Records from a collection:
========================================================================

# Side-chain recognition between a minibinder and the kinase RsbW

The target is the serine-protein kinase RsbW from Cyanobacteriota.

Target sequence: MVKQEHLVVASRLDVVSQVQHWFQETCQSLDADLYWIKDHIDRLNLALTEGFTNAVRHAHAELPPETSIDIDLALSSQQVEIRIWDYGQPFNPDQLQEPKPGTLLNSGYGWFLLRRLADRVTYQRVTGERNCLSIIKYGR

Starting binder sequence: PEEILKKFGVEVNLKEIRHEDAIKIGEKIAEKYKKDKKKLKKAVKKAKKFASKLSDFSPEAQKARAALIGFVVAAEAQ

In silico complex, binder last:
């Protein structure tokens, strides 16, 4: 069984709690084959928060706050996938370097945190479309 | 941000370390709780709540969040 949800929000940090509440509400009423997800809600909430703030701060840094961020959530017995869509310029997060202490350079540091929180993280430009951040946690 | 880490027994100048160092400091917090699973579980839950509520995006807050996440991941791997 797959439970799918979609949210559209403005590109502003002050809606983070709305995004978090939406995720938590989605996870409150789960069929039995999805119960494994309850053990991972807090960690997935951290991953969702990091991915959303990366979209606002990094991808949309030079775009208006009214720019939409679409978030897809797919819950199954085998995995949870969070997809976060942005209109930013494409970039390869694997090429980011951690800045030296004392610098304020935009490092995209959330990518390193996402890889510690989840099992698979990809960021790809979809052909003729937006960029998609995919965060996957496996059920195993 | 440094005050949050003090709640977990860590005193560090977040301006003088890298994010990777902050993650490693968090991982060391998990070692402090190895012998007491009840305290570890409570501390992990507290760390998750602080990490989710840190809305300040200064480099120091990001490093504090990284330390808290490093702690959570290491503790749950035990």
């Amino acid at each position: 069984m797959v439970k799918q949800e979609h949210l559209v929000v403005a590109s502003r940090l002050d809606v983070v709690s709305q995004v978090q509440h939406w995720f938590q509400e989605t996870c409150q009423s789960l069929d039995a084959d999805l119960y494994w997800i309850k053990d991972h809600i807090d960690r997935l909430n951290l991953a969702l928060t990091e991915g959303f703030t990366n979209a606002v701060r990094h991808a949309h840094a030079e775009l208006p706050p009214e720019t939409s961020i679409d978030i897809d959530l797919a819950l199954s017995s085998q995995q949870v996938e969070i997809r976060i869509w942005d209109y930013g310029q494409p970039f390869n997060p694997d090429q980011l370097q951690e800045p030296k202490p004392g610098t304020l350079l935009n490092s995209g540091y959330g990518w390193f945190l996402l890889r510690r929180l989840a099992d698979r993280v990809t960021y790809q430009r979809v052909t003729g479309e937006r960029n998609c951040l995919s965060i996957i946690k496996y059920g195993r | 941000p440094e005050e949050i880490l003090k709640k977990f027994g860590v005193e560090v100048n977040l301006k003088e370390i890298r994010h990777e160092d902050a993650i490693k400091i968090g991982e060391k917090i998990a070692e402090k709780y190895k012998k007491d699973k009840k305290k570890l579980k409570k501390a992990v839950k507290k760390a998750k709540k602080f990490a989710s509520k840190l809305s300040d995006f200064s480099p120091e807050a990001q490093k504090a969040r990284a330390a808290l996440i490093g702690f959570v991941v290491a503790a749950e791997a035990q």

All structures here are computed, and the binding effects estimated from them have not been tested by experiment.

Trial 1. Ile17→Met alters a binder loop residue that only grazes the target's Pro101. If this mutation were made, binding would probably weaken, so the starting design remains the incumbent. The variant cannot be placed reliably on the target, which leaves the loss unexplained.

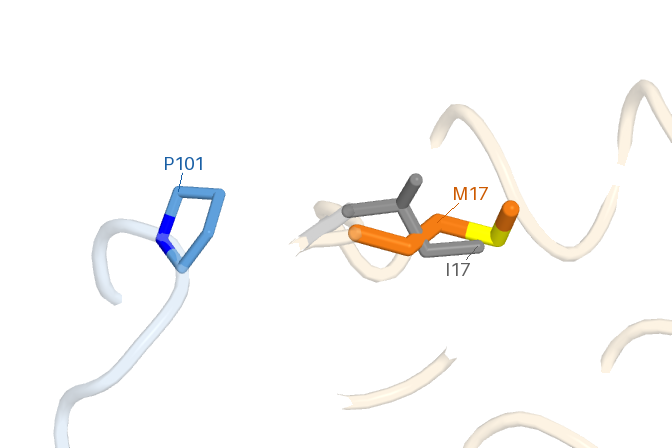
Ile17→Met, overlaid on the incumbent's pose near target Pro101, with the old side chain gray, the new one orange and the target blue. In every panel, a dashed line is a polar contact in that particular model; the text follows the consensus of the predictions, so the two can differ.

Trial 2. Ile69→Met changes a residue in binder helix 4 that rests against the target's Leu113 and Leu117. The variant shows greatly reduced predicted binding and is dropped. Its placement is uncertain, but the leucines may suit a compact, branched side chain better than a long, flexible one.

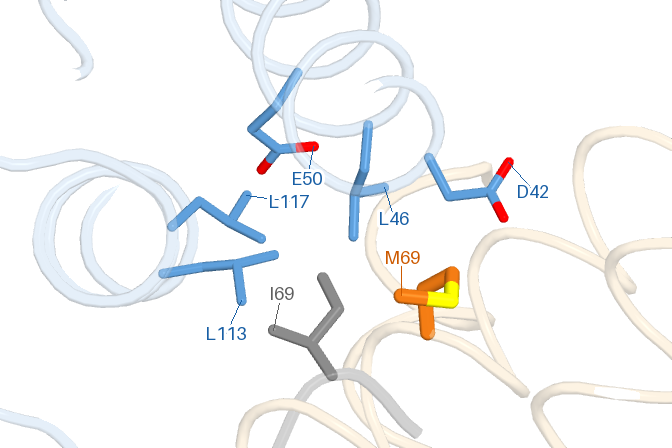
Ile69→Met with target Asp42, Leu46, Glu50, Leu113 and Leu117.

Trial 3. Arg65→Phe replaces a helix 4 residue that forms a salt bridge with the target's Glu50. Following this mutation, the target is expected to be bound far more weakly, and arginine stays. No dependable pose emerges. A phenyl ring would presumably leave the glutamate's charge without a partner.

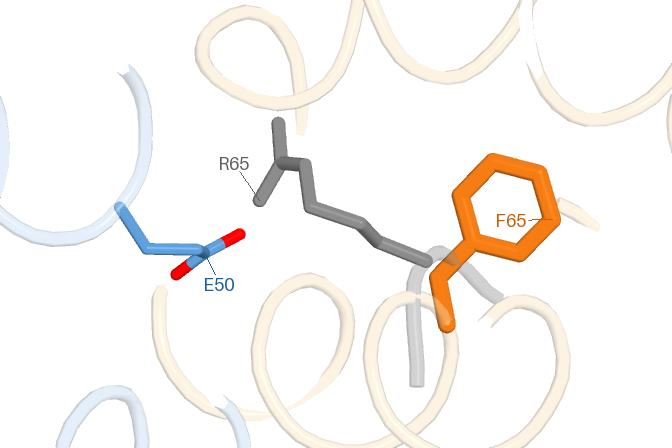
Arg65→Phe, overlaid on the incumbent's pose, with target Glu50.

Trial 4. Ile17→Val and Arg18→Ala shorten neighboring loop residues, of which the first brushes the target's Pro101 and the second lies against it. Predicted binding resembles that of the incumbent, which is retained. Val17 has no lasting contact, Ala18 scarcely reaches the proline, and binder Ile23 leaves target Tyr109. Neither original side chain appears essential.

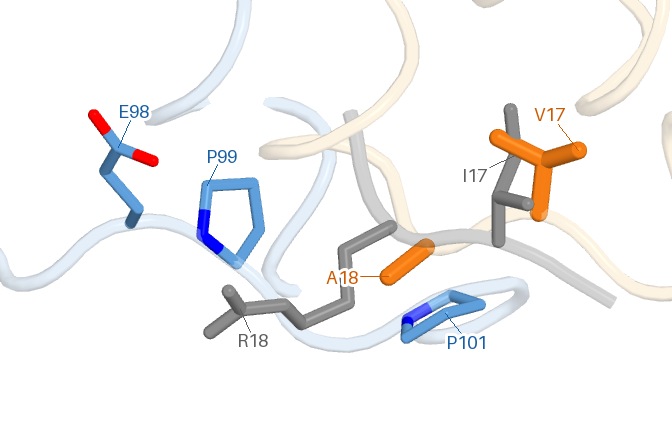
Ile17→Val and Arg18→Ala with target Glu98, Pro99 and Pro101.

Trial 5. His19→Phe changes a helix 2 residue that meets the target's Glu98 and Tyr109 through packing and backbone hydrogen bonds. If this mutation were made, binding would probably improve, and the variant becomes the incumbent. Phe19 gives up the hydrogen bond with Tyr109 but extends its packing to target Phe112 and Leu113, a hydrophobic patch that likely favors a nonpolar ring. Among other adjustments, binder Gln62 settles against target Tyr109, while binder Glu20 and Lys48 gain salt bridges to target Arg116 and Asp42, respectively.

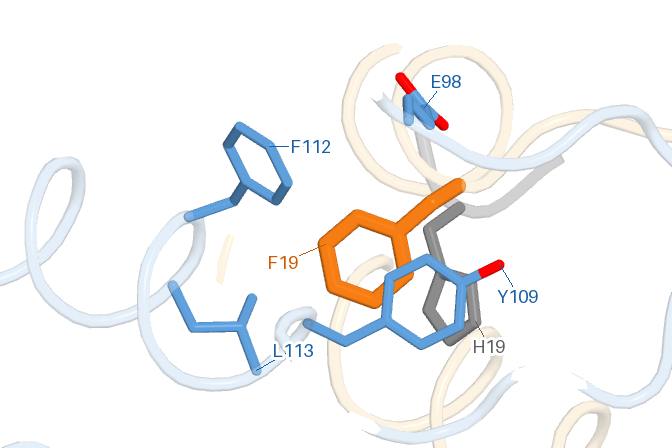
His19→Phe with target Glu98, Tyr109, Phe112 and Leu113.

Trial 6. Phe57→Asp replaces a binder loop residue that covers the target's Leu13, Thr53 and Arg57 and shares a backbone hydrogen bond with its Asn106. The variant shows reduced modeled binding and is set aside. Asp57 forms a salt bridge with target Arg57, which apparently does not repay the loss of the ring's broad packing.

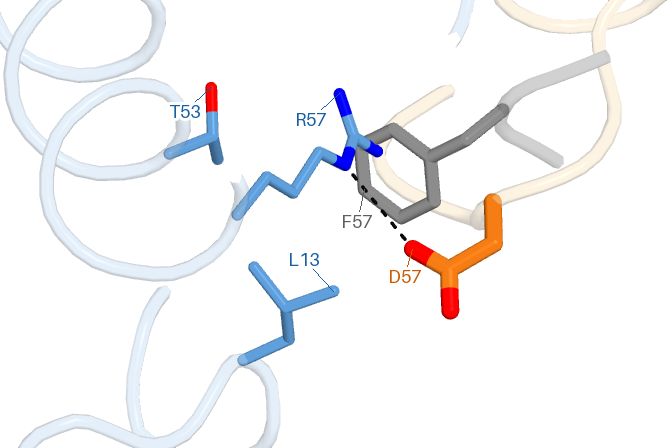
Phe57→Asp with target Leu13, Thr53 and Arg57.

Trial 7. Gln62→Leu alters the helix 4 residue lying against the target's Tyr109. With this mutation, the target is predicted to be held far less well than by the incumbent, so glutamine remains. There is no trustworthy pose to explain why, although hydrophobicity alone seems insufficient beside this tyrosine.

========================================================================

→ **AIM OF THE TASK**
Exactly as they appear above, print all the lines, but not the pictures.

→ **ANSWER**
# Side-chain recognition between a minibinder and the kinase RsbW

The target is the serine-protein kinase RsbW from Cyanobacteriota.

Target sequence: MVKQEHLVVASRLDVVSQVQHWFQETCQSLDADLYWIKDHIDRLNLALTEGFTNAVRHAHAELPPETSIDIDLALSSQQVEIRIWDYGQPFNPDQLQEPKPGTLLNSGYGWFLLRRLADRVTYQRVTGERNCLSIIKYGR

Starting binder sequence: PEEILKKFGVEVNLKEIRHEDAIKIGEKIAEKYKKDKKKLKKAVKKAKKFASKLSDFSPEAQKARAALIGFVVAAEAQ

In silico complex, binder last:
């Protein structure tokens, strides 16, 4: 069984709690084959928060706050996938370097945190479309 | 941000370390709780709540969040 949800929000940090509440509400009423997800809600909430703030701060840094961020959530017995869509310029997060202490350079540091929180993280430009951040946690 | 880490027994100048160092400091917090699973579980839950509520995006807050996440991941791997 797959439970799918979609949210559209403005590109502003002050809606983070709305995004978090939406995720938590989605996870409150789960069929039995999805119960494994309850053990991972807090960690997935951290991953969702990091991915959303990366979209606002990094991808949309030079775009208006009214720019939409679409978030897809797919819950199954085998995995949870969070997809976060942005209109930013494409970039390869694997090429980011951690800045030296004392610098304020935009490092995209959330990518390193996402890889510690989840099992698979990809960021790809979809052909003729937006960029998609995919965060996957496996059920195993 | 440094005050949050003090709640977990860590005193560090977040301006003088890298994010990777902050993650490693968090991982060391998990070692402090190895012998007491009840305290570890409570501390992990507290760390998750602080990490989710840190809305300040200064480099120091990001490093504090990284330390808290490093702690959570290491503790749950035990």
């Amino acid at each position: 069984m797959v439970k799918q949800e979609h949210l559209v929000v403005a590109s502003r940090l002050d809606v983070v709690s709305q995004v978090q509440h939406w995720f938590q509400e989605t996870c409150q009423s789960l069929d039995a084959d999805l119960y494994w997800i309850k053990d991972h809600i807090d960690r997935l909430n951290l991953a969702l928060t990091e991915g959303f703030t990366n979209a606002v701060r990094h991808a949309h840094a030079e775009l208006p706050p009214e720019t939409s961020i679409d978030i897809d959530l797919a819950l199954s017995s085998q995995q949870v996938e969070i997809r976060i869509w942005d209109y930013g310029q494409p970039f390869n997060p694997d090429q980011l370097q951690e800045p030296k202490p004392g610098t304020l350079l935009n490092s995209g540091y959330g990518w390193f945190l996402l890889r510690r929180l989840a099992d698979r993280v990809t960021y790809q430009r979809v052909t003729g479309e937006r960029n998609c951040l995919s965060i996957i946690k496996y059920g195993r | 941000p440094e005050e949050i880490l003090k709640k977990f027994g860590v005193e560090v100048n977040l301006k003088e370390i890298r994010h990777e160092d902050a993650i490693k400091i968090g991982e060391k917090i998990a070692e402090k709780y190895k012998k007491d699973k009840k305290k570890l579980k409570k501390a992990v839950k507290k760390a998750k709540k602080f990490a989710s509520k840190l809305s300040d995006f200064s480099p120091e807050a990001q490093k504090a969040r990284a330390a808290l996440i490093g702690f959570v991941v290491a503790a749950e791997a035990q």

All structures here are computed, and the binding effects estimated from them have not been tested by experiment.

Trial 1. Ile17→Met alters a binder loop residue that only grazes the target's Pro101. If this mutation were made, binding would probably weaken, so the starting design remains the incumbent. The variant cannot be placed reliably on the target, which leaves the loss unexplained.

Ile17→Met, overlaid on the incumbent's pose near target Pro101, with the old side chain gray, the new one orange and the target blue. In every panel, a dashed line is a polar contact in that particular model; the text follows the consensus of the predictions, so the two can differ.

Trial 2. Ile69→Met changes a residue in binder helix 4 that rests against the target's Leu113 and Leu117. The variant shows greatly reduced predicted binding and is dropped. Its placement is uncertain, but the leucines may suit a compact, branched side chain better than a long, flexible one.

Ile69→Met with target Asp42, Leu46, Glu50, Leu113 and Leu117.

Trial 3. Arg65→Phe replaces a helix 4 residue that forms a salt bridge with the target's Glu50. Following this mutation, the target is expected to be bound far more weakly, and arginine stays. No dependable pose emerges. A phenyl ring would presumably leave the glutamate's charge without a partner.

Arg65→Phe, overlaid on the incumbent's pose, with target Glu50.

Trial 4. Ile17→Val and Arg18→Ala shorten neighboring loop residues, of which the first brushes the target's Pro101 and the second lies against it. Predicted binding resembles that of the incumbent, which is retained. Val17 has no lasting contact, Ala18 scarcely reaches the proline, and binder Ile23 leaves target Tyr109. Neither original side chain appears essential.

Ile17→Val and Arg18→Ala with target Glu98, Pro99 and Pro101.

Trial 5. His19→Phe changes a helix 2 residue that meets the target's Glu98 and Tyr109 through packing and backbone hydrogen bonds. If this mutation were made, binding would probably improve, and the variant becomes the incumbent. Phe19 gives up the hydrogen bond with Tyr109 but extends its packing to target Phe112 and Leu113, a hydrophobic patch that likely favors a nonpolar ring. Among other adjustments, binder Gln62 settles against target Tyr109, while binder Glu20 and Lys48 gain salt bridges to target Arg116 and Asp42, respectively.

His19→Phe with target Glu98, Tyr109, Phe112 and Leu113.

Trial 6. Phe57→Asp replaces a binder loop residue that covers the target's Leu13, Thr53 and Arg57 and shares a backbone hydrogen bond with its Asn106. The variant shows reduced modeled binding and is set aside. Asp57 forms a salt bridge with target Arg57, which apparently does not repay the loss of the ring's broad packing.

Phe57→Asp with target Leu13, Thr53 and Arg57.

Trial 7. Gln62→Leu alters the helix 4 residue lying against the target's Tyr109. With this mutation, the target is predicted to be held far less well than by the incumbent, so glutamine remains. There is no trustworthy pose to explain why, although hydrophobicity alone seems insufficient beside this tyrosine.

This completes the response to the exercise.